When we first started boondocking in April 2022, we relied on a Jackery Explorer 550 with a small solar panel. It provided just enough power to keep a laptop charged and run LTE internet from Northern Michigan University once we got on to our new property, but it was far from enough to sustain our needs. Charging devices meant carefully rationing power, and on cloudy days, we had to charge the Jackery off the truck while driving. By September 2022, we upgraded to a Renogy 100W panel with an adapter to optimize charging efficiency, which made a noticeable difference, especially in low-light conditions. Even then, our power demands continued to grow, particularly after switching to Starlink.

Building a More Robust Off-Grid System

By early 2024, we needed a more robust and sustainable power solution. Our first step was to move away from the Jackery and install a larger solar system based on a YouTube guide we found. We built out a system with four Renogy AGM 100Ah batteries, a 2000W pure sine wave inverter, and a 40A MPPT solar charge controller. With this setup, we finally had enough capacity to run the computer and Starlink for several hours. However, it wasn’t long before we realized something was off—our battery bank wasn’t performing as expected.

The Hidden Problem: Battery Underperformance

With four batteries in place, we should have had enough stored power to last well beyond a day, but our system was draining far faster than anticipated. At first, we thought the problem might be with our solar charger, but after installing the Victron Smart Shunt, we could see our true power input and output. It was clear that our batteries were not delivering anywhere near their rated capacity. That’s when we realized we had made a crucial mistake: we had not properly conditioned our batteries.

Figuring Out Proper AGM Conditioning

When we reached out to Renogy for guidance, their support team was helpful in processing a warranty replacement but offered little real technical advice beyond basic usage warnings like "don’t discharge below 20%." That wasn’t enough. We needed a clear strategy for ensuring our new batteries would perform at full capacity. After doing some research and running tests, we developed a conditioning method that made a world of difference.

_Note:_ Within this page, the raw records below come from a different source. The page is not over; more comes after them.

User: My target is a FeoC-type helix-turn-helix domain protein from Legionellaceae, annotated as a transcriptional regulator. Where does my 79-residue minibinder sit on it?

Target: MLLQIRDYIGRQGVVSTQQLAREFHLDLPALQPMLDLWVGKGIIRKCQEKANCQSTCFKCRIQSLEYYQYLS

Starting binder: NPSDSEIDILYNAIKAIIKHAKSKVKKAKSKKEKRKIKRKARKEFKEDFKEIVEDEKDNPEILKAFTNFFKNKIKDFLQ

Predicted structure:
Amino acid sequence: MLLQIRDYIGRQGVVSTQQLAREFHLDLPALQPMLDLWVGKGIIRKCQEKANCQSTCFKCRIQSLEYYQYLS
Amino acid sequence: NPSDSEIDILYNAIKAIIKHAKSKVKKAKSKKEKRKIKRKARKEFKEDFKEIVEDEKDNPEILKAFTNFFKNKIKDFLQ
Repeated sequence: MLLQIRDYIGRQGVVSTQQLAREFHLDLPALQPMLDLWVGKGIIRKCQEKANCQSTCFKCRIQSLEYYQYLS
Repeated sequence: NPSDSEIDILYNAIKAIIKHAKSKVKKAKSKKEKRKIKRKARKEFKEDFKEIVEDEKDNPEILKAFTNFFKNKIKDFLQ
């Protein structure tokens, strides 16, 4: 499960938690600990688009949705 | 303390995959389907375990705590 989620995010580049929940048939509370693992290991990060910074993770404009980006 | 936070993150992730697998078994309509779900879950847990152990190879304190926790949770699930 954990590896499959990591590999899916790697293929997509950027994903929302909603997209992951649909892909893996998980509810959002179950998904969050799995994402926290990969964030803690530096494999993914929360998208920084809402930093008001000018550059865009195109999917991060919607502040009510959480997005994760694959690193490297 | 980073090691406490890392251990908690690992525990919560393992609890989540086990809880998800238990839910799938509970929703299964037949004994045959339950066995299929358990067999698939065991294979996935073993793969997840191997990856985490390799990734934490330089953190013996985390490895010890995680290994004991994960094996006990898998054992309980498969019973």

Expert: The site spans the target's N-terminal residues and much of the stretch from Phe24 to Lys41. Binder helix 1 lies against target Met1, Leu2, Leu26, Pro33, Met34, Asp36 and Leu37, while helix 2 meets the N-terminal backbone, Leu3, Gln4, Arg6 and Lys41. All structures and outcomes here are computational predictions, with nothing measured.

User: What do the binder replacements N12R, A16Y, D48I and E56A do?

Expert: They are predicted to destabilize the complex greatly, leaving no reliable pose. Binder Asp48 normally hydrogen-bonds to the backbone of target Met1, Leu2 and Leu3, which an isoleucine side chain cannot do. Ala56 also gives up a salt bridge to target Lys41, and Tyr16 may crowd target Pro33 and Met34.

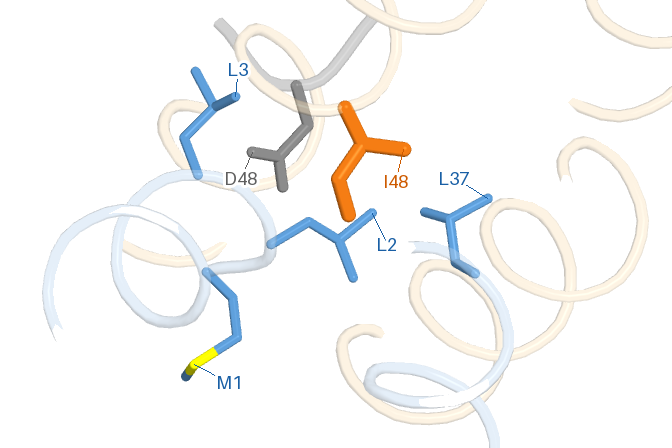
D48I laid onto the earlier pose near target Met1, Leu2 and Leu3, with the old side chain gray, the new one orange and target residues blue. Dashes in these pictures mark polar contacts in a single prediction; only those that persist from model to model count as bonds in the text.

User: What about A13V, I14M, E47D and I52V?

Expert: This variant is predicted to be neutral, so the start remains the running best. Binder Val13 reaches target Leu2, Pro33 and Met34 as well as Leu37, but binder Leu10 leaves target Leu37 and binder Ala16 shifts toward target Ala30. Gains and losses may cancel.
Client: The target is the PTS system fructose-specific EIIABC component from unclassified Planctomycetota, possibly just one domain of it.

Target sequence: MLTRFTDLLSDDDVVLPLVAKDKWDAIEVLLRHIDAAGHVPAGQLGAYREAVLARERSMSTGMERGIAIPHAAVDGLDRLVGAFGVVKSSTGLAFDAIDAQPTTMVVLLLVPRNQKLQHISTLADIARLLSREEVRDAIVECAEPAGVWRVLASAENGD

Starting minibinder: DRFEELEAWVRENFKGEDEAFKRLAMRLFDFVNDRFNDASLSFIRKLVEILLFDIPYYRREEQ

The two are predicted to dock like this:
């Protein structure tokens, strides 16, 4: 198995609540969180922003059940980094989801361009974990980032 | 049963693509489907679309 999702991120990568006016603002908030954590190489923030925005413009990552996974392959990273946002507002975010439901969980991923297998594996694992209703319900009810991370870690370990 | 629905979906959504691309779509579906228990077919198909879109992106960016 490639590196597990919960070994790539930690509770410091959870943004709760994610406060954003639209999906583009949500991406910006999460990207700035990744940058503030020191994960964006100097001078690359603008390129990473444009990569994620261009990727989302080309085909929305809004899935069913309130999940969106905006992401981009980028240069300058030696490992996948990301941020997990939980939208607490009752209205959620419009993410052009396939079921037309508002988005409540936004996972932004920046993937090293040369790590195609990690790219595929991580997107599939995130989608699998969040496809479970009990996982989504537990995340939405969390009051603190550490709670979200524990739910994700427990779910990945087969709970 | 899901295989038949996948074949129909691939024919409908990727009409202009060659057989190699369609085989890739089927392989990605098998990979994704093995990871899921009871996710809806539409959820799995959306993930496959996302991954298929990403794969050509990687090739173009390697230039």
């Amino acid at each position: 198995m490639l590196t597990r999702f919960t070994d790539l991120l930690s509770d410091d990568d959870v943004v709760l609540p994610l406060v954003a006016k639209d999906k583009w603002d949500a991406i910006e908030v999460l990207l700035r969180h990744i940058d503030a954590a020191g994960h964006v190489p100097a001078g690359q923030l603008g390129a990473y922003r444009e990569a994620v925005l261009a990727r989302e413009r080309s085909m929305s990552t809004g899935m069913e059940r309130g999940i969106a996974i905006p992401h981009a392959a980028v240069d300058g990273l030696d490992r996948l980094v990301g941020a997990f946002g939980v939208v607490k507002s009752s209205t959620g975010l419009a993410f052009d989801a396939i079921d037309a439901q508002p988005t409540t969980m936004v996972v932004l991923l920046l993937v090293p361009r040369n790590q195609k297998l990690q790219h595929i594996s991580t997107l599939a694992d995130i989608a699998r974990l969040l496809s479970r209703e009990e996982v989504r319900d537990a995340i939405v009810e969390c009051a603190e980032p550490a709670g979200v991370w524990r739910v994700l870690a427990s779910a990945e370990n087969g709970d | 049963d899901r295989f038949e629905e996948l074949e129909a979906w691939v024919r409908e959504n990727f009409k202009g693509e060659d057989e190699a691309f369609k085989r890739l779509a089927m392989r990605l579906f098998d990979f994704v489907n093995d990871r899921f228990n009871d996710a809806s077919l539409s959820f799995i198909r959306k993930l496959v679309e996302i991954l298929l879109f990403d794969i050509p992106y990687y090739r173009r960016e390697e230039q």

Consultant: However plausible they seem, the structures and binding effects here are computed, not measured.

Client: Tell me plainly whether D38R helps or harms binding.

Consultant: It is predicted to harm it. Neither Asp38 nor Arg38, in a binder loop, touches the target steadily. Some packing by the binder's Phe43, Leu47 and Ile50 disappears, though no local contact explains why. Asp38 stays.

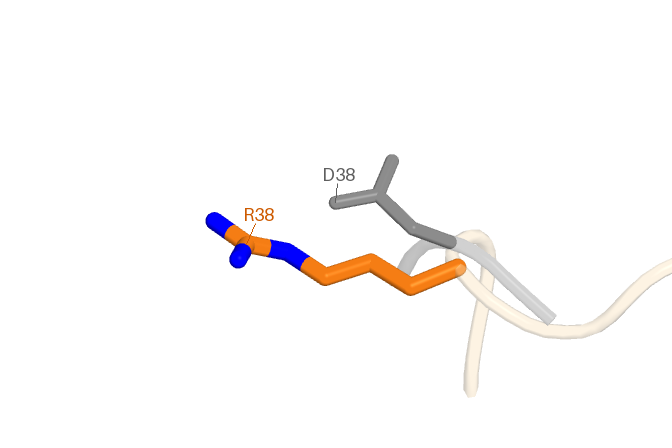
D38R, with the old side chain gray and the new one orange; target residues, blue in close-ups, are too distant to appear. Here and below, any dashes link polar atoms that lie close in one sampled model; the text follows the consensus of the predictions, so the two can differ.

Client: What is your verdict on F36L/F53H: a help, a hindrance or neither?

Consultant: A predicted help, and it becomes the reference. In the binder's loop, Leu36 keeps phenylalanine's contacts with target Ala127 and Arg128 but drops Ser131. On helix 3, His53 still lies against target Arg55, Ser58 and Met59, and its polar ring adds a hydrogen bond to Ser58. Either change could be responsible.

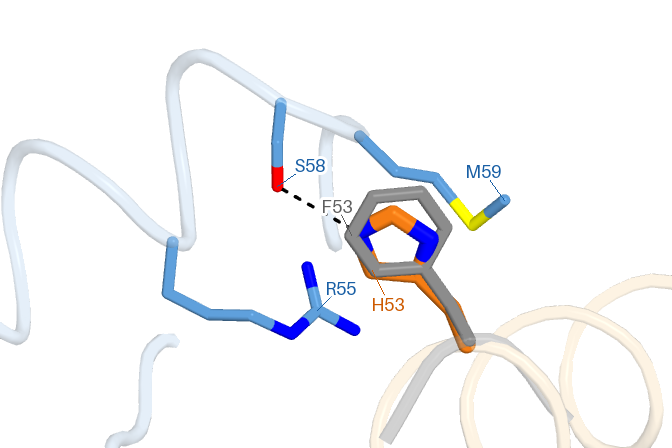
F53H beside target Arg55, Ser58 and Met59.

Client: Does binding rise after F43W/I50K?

The key to conditioning AGM batteries is proper charging cycles. We started by fully charging the batteries to 14.4V–14.7V in absorption mode for at least two hours before allowing them to switch to float. During the first 5–10 cycles, we carefully discharged the batteries down to around 12.3V–12.4V before recharging, progressively deepening the discharge over time to ensure proper conditioning. Once our batteries were properly broken in, we established a consistent recharge routine. We found that recharging at 12.4V to 12.5V provided the best balance between longevity and usable capacity. Occasionally, we would allow a deeper discharge to around 12.2V to get the most amp-hours without excessive wear.

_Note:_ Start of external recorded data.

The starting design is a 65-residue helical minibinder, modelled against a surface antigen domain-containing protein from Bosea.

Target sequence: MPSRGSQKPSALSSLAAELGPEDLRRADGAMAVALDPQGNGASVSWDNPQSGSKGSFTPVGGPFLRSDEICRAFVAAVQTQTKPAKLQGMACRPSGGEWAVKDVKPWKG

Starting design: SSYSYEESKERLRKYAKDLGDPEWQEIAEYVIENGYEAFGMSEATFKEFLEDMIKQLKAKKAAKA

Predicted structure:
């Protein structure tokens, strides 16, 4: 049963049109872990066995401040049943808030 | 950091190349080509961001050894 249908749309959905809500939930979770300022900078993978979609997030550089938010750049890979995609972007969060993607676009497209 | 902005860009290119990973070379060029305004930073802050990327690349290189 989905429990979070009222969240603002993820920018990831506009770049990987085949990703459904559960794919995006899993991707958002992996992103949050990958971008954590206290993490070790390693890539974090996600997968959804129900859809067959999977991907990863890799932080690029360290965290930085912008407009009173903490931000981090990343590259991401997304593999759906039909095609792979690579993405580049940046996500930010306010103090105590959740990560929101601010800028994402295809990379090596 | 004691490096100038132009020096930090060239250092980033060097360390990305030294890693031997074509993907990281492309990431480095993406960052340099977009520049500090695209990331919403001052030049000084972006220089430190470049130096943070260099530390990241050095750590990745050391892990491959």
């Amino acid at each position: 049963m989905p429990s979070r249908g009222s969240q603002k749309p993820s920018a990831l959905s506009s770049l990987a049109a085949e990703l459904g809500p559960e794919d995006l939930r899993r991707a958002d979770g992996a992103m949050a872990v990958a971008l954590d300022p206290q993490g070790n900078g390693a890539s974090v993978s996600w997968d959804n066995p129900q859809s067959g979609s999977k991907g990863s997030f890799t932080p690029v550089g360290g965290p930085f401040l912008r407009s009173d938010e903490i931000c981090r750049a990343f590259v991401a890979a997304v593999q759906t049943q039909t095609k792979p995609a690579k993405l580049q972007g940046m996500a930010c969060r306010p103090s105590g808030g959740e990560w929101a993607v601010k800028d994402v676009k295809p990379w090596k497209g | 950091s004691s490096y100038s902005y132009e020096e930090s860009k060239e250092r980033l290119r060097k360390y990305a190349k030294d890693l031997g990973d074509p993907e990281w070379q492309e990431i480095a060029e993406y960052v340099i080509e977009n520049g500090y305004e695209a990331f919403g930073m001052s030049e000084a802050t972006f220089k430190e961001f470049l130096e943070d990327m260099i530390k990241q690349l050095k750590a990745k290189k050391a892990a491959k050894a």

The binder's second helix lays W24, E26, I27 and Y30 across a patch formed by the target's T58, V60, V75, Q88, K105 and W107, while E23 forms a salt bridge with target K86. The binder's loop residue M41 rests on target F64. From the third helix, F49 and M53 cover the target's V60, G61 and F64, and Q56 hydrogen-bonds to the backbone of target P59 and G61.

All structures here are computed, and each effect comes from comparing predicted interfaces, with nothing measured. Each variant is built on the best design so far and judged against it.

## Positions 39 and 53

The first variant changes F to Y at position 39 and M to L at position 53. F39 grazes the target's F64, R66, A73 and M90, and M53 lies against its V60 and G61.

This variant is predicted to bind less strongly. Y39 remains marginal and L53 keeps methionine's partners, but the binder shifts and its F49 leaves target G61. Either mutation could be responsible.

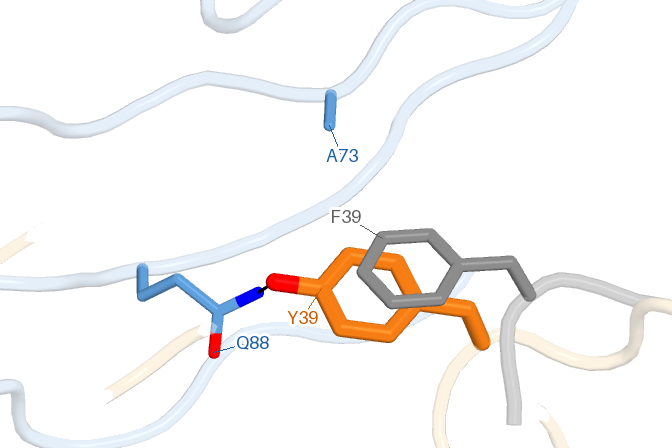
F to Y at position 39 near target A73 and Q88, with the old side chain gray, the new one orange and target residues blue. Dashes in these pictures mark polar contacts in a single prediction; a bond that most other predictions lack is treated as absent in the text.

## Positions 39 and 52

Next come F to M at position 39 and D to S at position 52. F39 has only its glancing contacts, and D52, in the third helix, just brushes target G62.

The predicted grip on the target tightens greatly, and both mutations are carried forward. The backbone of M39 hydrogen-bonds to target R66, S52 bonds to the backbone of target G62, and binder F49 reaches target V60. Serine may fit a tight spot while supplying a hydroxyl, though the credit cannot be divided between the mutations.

Results That Finally Matched Our Expectations

After implementing this strategy, our system’s performance dramatically improved. We could finally rely on our battery bank to deliver close to its rated capacity, and we had a much clearer understanding of how to manage our power needs. In addition, we started using our generator more strategically—running a full charge cycle with the generator every few weeks to ensure the batteries received a controlled charge without fluctuations.

Throughout this process, we learned a lot about what works and what doesn’t in a DIY solar setup. Monitoring tools like the Victron Smart Shunt proved invaluable, allowing us to see exactly what was happening with our power flow. Proper battery conditioning turned out to be one of the most important steps in setting up an effective off-grid system, yet it was something that wasn’t covered in any of the manufacturer’s documentation. We also came to realize that while companies like Renogy provide decent products, their customer service and technical support can be lacking when it comes to real-world troubleshooting.

What’s Next for Our Off-Grid Power System

Looking ahead, we have plans to automate our generator start-up using the Victron Shunt, so that it can kick in whenever our voltage drops below a certain threshold. We’re also considering expanding our system by doubling the number of solar panels and batteries. Eventually, we’d like to transition to a full home-scale lithium-ion system that can power all of our needs without relying on a generator at all. But for now, our current setup provides all the power we need for our cabin, our internet, and our new 29" Ultra-Wide LG Monitor.

Final Thoughts: Don’t Skip the Learning Curve

If there’s one piece of advice we’d give to anyone considering a DIY solar setup, it’s this: do your research, use proper monitoring tools, and take the time to condition your batteries properly. A well-built solar system isn’t just about the hardware—it’s about understanding how to maintain and optimize it for long-term performance.